── Records supplied

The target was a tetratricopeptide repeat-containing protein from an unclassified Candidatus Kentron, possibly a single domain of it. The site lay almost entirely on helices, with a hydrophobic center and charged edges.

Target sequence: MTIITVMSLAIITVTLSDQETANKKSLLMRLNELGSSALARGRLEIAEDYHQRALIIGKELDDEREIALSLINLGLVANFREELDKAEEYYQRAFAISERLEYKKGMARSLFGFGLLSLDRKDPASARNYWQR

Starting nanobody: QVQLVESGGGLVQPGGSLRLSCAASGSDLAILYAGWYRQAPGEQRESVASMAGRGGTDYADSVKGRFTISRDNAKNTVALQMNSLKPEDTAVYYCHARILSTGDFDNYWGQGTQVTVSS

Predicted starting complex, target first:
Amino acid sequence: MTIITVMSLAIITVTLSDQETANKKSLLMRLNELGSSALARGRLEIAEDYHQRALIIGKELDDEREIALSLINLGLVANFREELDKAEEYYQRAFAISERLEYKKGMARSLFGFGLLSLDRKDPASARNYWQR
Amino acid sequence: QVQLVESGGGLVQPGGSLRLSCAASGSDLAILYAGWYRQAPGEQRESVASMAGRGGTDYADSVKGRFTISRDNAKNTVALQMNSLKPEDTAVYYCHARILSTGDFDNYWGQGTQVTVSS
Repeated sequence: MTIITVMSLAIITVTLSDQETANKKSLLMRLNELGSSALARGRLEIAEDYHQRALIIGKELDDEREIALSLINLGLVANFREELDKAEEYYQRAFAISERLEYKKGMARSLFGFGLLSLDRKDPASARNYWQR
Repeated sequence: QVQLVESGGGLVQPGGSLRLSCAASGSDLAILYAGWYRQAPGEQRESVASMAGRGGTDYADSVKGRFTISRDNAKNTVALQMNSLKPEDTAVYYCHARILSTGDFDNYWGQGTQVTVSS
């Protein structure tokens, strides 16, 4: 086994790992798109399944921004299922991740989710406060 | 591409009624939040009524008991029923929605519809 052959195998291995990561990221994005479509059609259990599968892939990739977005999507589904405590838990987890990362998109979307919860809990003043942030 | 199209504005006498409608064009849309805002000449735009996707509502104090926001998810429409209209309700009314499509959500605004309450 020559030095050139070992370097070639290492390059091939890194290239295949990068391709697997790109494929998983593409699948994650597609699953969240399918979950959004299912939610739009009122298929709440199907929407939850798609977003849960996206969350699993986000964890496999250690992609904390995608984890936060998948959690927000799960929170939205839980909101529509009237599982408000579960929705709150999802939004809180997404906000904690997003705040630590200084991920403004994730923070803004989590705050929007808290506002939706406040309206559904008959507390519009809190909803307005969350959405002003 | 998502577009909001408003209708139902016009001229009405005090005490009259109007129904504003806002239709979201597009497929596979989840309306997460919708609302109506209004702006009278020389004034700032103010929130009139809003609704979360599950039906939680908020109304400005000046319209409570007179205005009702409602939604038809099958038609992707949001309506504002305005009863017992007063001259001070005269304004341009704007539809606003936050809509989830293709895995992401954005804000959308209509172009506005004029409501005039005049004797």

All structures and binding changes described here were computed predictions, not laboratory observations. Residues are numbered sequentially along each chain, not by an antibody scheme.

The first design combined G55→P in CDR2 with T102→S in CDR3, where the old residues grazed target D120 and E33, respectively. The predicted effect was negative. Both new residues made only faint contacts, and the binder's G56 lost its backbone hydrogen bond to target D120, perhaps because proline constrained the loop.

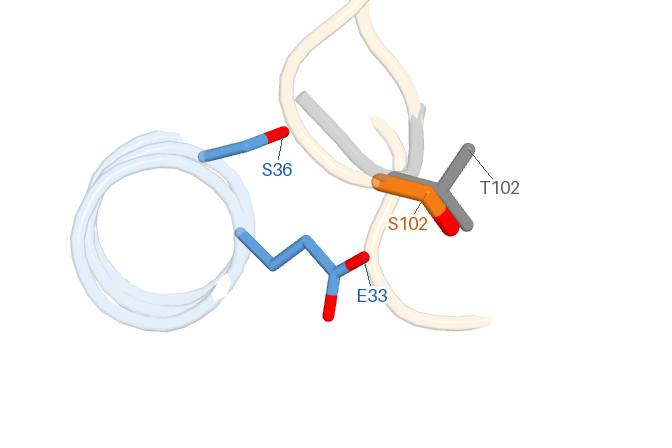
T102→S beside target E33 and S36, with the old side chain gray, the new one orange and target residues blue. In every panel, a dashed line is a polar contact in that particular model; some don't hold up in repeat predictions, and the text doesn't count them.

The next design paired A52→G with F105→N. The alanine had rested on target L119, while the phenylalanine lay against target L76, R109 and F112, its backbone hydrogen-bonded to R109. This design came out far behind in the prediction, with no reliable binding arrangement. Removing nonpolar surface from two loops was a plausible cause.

────

**Task**
From the first line to the last, retype the data exactly, but omit every image.

**Task output**
The target was a tetratricopeptide repeat-containing protein from an unclassified Candidatus Kentron, possibly a single domain of it. The site lay almost entirely on helices, with a hydrophobic center and charged edges.

Target sequence: MTIITVMSLAIITVTLSDQETANKKSLLMRLNELGSSALARGRLEIAEDYHQRALIIGKELDDEREIALSLINLGLVANFREELDKAEEYYQRAFAISERLEYKKGMARSLFGFGLLSLDRKDPASARNYWQR

Starting nanobody: QVQLVESGGGLVQPGGSLRLSCAASGSDLAILYAGWYRQAPGEQRESVASMAGRGGTDYADSVKGRFTISRDNAKNTVALQMNSLKPEDTAVYYCHARILSTGDFDNYWGQGTQVTVSS

Predicted starting complex, target first:
Amino acid sequence: MTIITVMSLAIITVTLSDQETANKKSLLMRLNELGSSALARGRLEIAEDYHQRALIIGKELDDEREIALSLINLGLVANFREELDKAEEYYQRAFAISERLEYKKGMARSLFGFGLLSLDRKDPASARNYWQR
Amino acid sequence: QVQLVESGGGLVQPGGSLRLSCAASGSDLAILYAGWYRQAPGEQRESVASMAGRGGTDYADSVKGRFTISRDNAKNTVALQMNSLKPEDTAVYYCHARILSTGDFDNYWGQGTQVTVSS
Repeated sequence: MTIITVMSLAIITVTLSDQETANKKSLLMRLNELGSSALARGRLEIAEDYHQRALIIGKELDDEREIALSLINLGLVANFREELDKAEEYYQRAFAISERLEYKKGMARSLFGFGLLSLDRKDPASARNYWQR
Repeated sequence: QVQLVESGGGLVQPGGSLRLSCAASGSDLAILYAGWYRQAPGEQRESVASMAGRGGTDYADSVKGRFTISRDNAKNTVALQMNSLKPEDTAVYYCHARILSTGDFDNYWGQGTQVTVSS
């Protein structure tokens, strides 16, 4: 086994790992798109399944921004299922991740989710406060 | 591409009624939040009524008991029923929605519809 052959195998291995990561990221994005479509059609259990599968892939990739977005999507589904405590838990987890990362998109979307919860809990003043942030 | 199209504005006498409608064009849309805002000449735009996707509502104090926001998810429409209209309700009314499509959500605004309450 020559030095050139070992370097070639290492390059091939890194290239295949990068391709697997790109494929998983593409699948994650597609699953969240399918979950959004299912939610739009009122298929709440199907929407939850798609977003849960996206969350699993986000964890496999250690992609904390995608984890936060998948959690927000799960929170939205839980909101529509009237599982408000579960929705709150999802939004809180997404906000904690997003705040630590200084991920403004994730923070803004989590705050929007808290506002939706406040309206559904008959507390519009809190909803307005969350959405002003 | 998502577009909001408003209708139902016009001229009405005090005490009259109007129904504003806002239709979201597009497929596979989840309306997460919708609302109506209004702006009278020389004034700032103010929130009139809003609704979360599950039906939680908020109304400005000046319209409570007179205005009702409602939604038809099958038609992707949001309506504002305005009863017992007063001259001070005269304004341009704007539809606003936050809509989830293709895995992401954005804000959308209509172009506005004029409501005039005049004797």

All structures and binding changes described here were computed predictions, not laboratory observations. Residues are numbered sequentially along each chain, not by an antibody scheme.

The first design combined G55→P in CDR2 with T102→S in CDR3, where the old residues grazed target D120 and E33, respectively. The predicted effect was negative. Both new residues made only faint contacts, and the binder's G56 lost its backbone hydrogen bond to target D120, perhaps because proline constrained the loop.

T102→S beside target E33 and S36, with the old side chain gray, the new one orange and target residues blue. In every panel, a dashed line is a polar contact in that particular model; some don't hold up in repeat predictions, and the text doesn't count them.

The next design paired A52→G with F105→N. The alanine had rested on target L119, while the phenylalanine lay against target L76, R109 and F112, its backbone hydrogen-bonded to R109. This design came out far behind in the prediction, with no reliable binding arrangement. Removing nonpolar surface from two loops was a plausible cause.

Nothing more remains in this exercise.